=== Work to complete ===
Among the lines of the data, copy those that hold "What".

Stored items

________________________

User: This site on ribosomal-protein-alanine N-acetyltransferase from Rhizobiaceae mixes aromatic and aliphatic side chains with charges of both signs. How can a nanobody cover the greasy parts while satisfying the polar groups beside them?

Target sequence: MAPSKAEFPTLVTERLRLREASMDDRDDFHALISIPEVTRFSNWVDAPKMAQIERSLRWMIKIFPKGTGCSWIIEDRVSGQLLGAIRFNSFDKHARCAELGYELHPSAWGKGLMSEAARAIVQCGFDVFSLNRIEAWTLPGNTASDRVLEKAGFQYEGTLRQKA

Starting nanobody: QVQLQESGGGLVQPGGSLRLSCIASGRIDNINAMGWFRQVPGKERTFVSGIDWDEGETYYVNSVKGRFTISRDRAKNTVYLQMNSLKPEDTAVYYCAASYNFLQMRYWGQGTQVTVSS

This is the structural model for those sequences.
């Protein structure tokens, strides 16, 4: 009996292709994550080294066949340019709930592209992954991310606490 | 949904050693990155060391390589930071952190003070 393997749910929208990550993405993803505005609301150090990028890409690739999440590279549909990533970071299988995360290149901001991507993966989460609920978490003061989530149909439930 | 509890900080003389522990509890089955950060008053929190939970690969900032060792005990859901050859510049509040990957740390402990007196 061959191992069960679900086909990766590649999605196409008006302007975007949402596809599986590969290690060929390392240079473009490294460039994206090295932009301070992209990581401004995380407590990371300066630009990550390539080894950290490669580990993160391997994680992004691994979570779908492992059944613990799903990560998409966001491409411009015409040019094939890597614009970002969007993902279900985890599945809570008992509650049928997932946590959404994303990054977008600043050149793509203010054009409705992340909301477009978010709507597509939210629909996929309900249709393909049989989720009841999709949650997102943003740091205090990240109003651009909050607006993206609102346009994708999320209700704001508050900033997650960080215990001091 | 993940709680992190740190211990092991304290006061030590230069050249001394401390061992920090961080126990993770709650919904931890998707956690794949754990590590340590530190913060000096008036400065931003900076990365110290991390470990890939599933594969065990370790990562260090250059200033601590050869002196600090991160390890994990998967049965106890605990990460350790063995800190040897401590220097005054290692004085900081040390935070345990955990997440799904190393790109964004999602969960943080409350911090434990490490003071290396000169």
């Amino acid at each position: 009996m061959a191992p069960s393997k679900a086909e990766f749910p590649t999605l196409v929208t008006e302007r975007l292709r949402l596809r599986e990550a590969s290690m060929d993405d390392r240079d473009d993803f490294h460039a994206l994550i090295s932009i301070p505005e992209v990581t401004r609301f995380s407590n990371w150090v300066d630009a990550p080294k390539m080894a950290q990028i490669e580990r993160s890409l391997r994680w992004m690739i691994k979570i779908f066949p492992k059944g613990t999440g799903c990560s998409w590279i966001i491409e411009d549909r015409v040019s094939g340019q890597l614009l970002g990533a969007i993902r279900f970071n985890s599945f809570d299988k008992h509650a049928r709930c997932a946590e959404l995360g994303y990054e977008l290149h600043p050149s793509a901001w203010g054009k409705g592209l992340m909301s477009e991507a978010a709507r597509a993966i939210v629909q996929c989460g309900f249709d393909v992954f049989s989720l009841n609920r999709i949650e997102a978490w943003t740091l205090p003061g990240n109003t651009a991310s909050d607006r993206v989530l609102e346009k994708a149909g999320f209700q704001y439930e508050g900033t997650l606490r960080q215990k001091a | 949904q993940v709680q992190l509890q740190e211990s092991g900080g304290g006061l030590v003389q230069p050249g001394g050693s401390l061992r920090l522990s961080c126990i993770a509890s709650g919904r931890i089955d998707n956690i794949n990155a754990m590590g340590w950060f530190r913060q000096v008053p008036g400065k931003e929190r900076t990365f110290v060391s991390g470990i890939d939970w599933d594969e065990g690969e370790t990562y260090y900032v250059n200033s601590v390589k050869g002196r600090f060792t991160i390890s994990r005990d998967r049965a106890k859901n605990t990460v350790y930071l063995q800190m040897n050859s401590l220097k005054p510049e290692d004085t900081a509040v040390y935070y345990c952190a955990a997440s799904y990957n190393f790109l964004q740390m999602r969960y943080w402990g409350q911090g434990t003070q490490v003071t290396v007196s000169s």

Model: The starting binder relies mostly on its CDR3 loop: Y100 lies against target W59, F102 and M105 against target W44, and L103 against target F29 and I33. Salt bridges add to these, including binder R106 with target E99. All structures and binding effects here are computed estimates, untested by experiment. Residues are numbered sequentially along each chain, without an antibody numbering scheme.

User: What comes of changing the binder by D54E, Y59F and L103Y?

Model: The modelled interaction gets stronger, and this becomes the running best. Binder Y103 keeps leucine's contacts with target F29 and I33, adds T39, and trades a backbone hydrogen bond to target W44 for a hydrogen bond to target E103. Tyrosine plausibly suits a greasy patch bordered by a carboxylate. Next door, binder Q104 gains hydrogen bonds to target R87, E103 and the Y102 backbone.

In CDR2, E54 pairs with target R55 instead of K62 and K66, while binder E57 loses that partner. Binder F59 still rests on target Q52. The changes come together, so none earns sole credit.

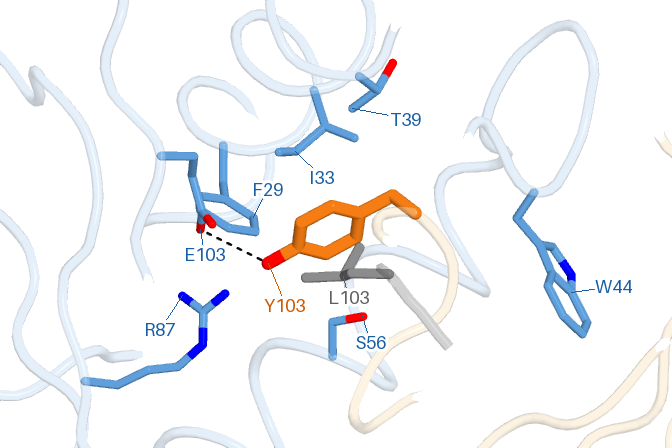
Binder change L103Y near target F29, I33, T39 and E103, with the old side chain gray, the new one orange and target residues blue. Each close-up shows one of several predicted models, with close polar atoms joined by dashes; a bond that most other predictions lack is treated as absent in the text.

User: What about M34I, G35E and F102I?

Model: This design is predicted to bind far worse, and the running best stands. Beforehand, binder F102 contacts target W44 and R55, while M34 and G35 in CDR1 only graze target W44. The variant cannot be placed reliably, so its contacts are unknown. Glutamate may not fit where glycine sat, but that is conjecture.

________________________

=== Task answer ===
User: What comes of changing the binder by D54E, Y59F and L103Y?
User: What about M34I, G35E and F102I?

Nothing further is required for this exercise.